Tuesday, 26 May 2009

Sovereign Wealth Funds; A Potential Force from Within For Emerging Nations

A lot has been written in recent years about the so-called Sovereign Wealth Funds(SWF’s). Wealth Funds are large pools of money, created by governments or governmental institutions. The Western world is not totally unfamiliar with huge government pools of investments, but normally we associate them with state pension funds. Some wealth funds, like the Norwegian one for instance, do indeed have this form. In other cases the wealth funds resemble long-term investments funds or stabilization funds, used to ensure that one or a few dominant sources of income with volatile prices (e.g. oil and gas) don’t disrupt a country’s national income trends through spectacular ups and downs in GDP caused by large price and / or demand-supply fluctuations.

As so often with new trends, market analysts, journalists and governments have expressed fear that the SWF’s might become too big a force in the market. Are these concentrated portfolios really invested with pure investment motives in mind? Or are strategical and political factors incorporated in the investment philosophy as well? Quite a few pundits have expressed doubts concerning the pure investment activities and skills of SWF’s. They rather stressed the political danger of these institutions.
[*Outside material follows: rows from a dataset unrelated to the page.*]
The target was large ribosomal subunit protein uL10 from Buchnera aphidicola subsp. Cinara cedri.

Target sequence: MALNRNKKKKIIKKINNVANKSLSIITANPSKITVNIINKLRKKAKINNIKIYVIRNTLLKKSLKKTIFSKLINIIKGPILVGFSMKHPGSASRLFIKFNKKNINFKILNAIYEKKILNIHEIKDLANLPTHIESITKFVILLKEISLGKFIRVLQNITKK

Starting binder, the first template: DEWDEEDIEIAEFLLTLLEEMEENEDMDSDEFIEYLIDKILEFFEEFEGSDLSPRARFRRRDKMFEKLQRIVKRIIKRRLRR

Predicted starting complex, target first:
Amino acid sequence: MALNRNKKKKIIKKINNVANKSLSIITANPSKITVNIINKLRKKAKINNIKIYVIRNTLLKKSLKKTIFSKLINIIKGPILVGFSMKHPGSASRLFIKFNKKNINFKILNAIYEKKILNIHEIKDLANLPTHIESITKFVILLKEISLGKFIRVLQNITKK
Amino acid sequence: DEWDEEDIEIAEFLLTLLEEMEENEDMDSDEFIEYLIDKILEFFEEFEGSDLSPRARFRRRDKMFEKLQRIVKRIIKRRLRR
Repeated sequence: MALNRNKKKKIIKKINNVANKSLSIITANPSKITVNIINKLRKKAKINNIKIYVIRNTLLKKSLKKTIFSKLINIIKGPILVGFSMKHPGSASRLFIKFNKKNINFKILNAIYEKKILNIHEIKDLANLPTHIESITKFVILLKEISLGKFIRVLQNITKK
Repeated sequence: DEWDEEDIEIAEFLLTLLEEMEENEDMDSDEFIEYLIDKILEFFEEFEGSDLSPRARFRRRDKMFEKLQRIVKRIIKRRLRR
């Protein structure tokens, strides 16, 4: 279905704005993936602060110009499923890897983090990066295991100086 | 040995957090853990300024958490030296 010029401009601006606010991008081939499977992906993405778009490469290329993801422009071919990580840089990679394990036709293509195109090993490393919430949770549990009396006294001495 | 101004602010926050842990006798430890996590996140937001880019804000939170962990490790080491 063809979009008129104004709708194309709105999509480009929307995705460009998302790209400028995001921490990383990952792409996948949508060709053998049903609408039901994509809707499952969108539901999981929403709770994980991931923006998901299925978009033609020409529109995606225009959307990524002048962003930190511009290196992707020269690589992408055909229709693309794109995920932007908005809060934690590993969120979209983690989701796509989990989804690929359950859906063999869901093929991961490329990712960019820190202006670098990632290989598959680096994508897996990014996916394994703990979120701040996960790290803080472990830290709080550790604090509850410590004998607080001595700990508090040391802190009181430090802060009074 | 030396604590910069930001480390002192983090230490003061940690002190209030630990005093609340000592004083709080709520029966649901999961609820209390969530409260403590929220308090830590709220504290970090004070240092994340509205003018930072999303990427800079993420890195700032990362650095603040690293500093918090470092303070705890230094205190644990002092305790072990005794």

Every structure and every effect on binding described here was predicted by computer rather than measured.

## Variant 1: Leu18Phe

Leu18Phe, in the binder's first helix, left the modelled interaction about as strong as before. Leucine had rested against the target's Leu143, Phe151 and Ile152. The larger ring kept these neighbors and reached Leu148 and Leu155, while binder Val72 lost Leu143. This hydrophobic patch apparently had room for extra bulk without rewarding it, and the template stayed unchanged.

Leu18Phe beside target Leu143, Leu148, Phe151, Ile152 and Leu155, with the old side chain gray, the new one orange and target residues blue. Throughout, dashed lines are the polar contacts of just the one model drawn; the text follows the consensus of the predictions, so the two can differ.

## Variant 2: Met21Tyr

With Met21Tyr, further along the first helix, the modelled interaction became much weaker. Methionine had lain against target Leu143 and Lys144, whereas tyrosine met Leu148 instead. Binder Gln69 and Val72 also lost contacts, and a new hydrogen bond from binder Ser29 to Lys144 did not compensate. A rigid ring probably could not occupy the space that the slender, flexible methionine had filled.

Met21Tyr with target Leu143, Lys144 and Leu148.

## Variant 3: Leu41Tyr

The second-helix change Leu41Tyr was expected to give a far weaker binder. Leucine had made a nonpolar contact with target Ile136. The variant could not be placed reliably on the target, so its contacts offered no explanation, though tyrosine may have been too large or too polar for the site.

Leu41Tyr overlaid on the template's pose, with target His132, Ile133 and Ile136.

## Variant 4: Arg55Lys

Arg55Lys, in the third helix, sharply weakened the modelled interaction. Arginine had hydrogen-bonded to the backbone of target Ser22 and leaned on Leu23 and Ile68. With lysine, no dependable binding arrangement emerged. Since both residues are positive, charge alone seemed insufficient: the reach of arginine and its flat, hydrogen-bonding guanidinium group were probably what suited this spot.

As if Western goverments do always apply pure investment motives when spending their budgets! SWF’s are extremely large and do invest a substantial percentage of their wealth abroad. Now, if they would have been political entities, investing abroad and going against the rules and regulations of the recipient country is risky. Recipient countries could take nasty countermeasures ranging all the way from court cases and penalties to nationalizations.